─── Available data ───

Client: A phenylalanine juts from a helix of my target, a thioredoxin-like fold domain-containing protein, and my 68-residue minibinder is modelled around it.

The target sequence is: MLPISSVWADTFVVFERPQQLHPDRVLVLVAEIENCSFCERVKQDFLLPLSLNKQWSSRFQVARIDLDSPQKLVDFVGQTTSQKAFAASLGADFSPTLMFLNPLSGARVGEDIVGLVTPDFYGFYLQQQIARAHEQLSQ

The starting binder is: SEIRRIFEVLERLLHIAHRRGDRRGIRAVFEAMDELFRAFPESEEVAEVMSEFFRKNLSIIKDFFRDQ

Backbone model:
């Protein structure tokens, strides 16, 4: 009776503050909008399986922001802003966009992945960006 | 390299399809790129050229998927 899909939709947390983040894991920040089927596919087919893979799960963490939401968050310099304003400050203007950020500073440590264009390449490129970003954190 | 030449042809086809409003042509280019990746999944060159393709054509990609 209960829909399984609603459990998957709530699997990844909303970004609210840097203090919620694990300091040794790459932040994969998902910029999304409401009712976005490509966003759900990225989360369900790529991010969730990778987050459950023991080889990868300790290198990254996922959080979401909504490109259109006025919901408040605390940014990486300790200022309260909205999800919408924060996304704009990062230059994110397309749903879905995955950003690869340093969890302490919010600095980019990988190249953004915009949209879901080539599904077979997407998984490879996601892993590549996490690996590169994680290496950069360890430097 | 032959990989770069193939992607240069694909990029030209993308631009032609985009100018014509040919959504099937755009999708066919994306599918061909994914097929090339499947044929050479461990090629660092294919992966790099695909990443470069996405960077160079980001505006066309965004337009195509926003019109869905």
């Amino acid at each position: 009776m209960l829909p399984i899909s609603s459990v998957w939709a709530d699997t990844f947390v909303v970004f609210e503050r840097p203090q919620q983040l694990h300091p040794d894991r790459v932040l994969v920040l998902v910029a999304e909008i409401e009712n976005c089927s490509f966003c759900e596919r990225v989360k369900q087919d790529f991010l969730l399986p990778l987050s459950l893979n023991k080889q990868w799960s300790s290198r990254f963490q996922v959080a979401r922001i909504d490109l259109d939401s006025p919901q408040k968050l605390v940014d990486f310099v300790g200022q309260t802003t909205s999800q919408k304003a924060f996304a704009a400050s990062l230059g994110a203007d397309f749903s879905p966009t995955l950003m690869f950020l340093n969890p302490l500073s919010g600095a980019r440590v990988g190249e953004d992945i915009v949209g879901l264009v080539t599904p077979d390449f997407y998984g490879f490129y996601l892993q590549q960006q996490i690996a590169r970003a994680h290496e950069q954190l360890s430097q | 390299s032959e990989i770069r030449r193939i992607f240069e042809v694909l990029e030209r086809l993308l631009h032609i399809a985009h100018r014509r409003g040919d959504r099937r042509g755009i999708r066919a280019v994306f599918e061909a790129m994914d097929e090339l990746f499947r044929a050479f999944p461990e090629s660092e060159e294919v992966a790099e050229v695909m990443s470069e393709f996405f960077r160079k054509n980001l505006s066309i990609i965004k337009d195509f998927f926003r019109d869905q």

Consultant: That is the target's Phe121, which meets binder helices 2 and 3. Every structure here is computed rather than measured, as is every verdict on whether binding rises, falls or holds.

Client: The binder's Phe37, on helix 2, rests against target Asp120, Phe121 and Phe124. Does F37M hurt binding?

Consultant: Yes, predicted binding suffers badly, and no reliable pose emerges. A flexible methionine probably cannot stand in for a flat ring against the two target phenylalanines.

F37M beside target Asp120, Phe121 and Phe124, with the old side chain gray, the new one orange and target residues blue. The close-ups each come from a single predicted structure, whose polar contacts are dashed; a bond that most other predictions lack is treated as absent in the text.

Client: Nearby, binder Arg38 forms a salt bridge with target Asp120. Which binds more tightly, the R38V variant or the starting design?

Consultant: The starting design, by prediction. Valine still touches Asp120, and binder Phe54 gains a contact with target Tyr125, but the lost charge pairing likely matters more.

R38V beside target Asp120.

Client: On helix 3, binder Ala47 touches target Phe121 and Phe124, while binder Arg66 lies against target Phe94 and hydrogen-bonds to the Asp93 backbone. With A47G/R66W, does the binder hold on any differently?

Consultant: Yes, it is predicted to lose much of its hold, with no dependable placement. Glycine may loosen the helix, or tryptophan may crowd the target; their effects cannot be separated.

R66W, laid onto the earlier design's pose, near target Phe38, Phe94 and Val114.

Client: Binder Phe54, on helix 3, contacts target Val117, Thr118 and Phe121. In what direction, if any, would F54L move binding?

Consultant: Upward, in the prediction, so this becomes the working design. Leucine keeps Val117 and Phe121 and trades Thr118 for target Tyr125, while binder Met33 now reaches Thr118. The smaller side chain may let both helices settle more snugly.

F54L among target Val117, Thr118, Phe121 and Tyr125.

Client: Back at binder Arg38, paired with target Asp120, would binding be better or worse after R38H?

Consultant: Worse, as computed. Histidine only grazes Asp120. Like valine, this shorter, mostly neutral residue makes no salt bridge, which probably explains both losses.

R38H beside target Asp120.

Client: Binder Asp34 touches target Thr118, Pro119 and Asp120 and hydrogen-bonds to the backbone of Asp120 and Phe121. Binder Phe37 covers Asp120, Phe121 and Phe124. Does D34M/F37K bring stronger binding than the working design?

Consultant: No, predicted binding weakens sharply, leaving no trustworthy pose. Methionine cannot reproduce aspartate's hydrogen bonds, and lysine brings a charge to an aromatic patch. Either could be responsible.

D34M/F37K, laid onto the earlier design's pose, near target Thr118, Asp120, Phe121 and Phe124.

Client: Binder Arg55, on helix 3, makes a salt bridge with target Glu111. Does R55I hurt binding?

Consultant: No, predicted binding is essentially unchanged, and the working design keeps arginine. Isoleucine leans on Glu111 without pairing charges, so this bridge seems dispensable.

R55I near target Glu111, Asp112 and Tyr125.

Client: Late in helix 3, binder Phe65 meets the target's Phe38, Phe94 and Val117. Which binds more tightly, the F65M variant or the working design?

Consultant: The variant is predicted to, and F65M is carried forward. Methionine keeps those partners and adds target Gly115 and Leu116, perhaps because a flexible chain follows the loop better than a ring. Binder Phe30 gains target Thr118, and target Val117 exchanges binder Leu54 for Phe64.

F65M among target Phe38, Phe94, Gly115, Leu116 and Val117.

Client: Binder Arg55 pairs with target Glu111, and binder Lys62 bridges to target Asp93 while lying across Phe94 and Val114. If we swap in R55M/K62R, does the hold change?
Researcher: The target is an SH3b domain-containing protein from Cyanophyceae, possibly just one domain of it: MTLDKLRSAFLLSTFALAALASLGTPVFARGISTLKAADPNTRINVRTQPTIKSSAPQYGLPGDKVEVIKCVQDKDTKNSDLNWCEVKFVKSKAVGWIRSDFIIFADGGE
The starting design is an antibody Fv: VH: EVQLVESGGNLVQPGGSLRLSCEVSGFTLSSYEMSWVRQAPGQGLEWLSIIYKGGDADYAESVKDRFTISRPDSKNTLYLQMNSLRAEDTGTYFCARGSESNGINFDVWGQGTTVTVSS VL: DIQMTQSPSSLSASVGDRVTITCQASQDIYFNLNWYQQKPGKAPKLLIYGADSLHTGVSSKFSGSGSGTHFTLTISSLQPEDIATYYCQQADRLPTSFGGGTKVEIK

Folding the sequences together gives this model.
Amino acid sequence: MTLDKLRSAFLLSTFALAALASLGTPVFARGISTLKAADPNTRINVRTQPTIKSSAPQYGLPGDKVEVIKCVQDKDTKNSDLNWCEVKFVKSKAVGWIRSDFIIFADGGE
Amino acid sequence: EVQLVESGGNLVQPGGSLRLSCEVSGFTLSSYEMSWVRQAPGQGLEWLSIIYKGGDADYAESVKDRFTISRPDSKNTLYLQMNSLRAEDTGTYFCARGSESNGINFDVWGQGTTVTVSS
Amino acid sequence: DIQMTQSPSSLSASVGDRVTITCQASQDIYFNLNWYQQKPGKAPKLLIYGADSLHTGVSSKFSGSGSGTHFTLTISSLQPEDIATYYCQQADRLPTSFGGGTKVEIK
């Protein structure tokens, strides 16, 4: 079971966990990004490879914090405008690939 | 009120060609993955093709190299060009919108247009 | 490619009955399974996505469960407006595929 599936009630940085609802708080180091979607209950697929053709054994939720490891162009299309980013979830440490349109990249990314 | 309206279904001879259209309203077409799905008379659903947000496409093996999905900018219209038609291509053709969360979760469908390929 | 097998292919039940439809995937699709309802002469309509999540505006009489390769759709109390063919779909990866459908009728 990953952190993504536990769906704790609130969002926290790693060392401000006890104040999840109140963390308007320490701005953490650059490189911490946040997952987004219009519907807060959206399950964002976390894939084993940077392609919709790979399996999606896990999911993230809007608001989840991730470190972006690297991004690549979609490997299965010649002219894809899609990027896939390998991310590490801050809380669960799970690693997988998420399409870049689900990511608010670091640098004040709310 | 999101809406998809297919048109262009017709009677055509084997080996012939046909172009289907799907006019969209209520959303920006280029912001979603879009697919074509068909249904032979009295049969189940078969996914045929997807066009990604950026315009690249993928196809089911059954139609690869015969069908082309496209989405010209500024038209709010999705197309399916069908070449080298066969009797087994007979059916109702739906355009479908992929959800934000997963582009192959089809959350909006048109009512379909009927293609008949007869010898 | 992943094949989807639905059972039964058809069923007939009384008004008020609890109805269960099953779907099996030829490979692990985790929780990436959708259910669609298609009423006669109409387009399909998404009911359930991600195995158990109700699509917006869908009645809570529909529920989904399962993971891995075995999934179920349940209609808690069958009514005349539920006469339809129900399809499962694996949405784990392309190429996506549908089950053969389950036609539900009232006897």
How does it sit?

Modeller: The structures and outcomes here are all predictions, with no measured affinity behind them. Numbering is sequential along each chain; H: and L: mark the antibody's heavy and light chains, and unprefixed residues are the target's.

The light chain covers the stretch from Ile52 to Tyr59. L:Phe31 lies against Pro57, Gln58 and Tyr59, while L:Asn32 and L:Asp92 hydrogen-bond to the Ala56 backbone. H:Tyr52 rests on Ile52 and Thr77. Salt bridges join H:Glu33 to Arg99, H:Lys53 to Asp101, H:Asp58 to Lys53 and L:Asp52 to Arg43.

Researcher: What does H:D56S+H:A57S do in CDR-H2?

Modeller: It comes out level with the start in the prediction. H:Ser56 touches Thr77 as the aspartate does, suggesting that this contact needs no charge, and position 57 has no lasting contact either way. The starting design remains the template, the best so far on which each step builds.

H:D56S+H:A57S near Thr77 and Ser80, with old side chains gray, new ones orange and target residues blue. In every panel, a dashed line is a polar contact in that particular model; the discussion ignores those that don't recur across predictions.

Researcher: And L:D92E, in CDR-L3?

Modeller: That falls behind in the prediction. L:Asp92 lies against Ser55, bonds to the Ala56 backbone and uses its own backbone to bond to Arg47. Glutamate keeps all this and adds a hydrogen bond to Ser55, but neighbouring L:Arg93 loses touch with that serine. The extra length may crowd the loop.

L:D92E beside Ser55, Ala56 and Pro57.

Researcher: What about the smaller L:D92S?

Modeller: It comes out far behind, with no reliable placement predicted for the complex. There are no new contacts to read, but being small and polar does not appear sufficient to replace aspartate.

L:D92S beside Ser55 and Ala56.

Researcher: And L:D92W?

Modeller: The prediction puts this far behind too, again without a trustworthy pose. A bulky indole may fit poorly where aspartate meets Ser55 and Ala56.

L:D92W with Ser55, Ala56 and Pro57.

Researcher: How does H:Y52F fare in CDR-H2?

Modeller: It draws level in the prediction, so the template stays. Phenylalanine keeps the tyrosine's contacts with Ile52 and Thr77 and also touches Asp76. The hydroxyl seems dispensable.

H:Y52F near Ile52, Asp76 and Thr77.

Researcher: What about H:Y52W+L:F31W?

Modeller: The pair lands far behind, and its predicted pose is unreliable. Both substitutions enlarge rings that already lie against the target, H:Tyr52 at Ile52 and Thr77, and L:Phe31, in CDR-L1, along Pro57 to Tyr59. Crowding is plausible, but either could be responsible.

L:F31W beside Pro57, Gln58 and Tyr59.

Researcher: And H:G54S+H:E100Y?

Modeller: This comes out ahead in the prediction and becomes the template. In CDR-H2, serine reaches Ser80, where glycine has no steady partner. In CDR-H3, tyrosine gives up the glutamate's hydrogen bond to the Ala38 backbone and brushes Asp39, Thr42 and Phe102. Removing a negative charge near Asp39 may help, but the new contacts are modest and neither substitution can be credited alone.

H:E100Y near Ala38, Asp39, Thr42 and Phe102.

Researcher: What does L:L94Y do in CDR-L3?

───

The entries above hold a line with "L:D92S beside Ser55 and Ala56." and a later line with "Researcher: And H:G54S+H:E100Y?". Write out exactly those lines and all lines between, nothing more.

■ Answer to the exercise:
L:D92S beside Ser55 and Ala56.

Researcher: And L:D92W?

Modeller: The prediction puts this far behind too, again without a trustworthy pose. A bulky indole may fit poorly where aspartate meets Ser55 and Ala56.

L:D92W with Ser55, Ala56 and Pro57.

Researcher: How does H:Y52F fare in CDR-H2?

Modeller: It draws level in the prediction, so the template stays. Phenylalanine keeps the tyrosine's contacts with Ile52 and Thr77 and also touches Asp76. The hydroxyl seems dispensable.

H:Y52F near Ile52, Asp76 and Thr77.

Researcher: What about H:Y52W+L:F31W?

Modeller: The pair lands far behind, and its predicted pose is unreliable. Both substitutions enlarge rings that already lie against the target, H:Tyr52 at Ile52 and Thr77, and L:Phe31, in CDR-L1, along Pro57 to Tyr59. Crowding is plausible, but either could be responsible.

L:F31W beside Pro57, Gln58 and Tyr59.

Researcher: And H:G54S+H:E100Y?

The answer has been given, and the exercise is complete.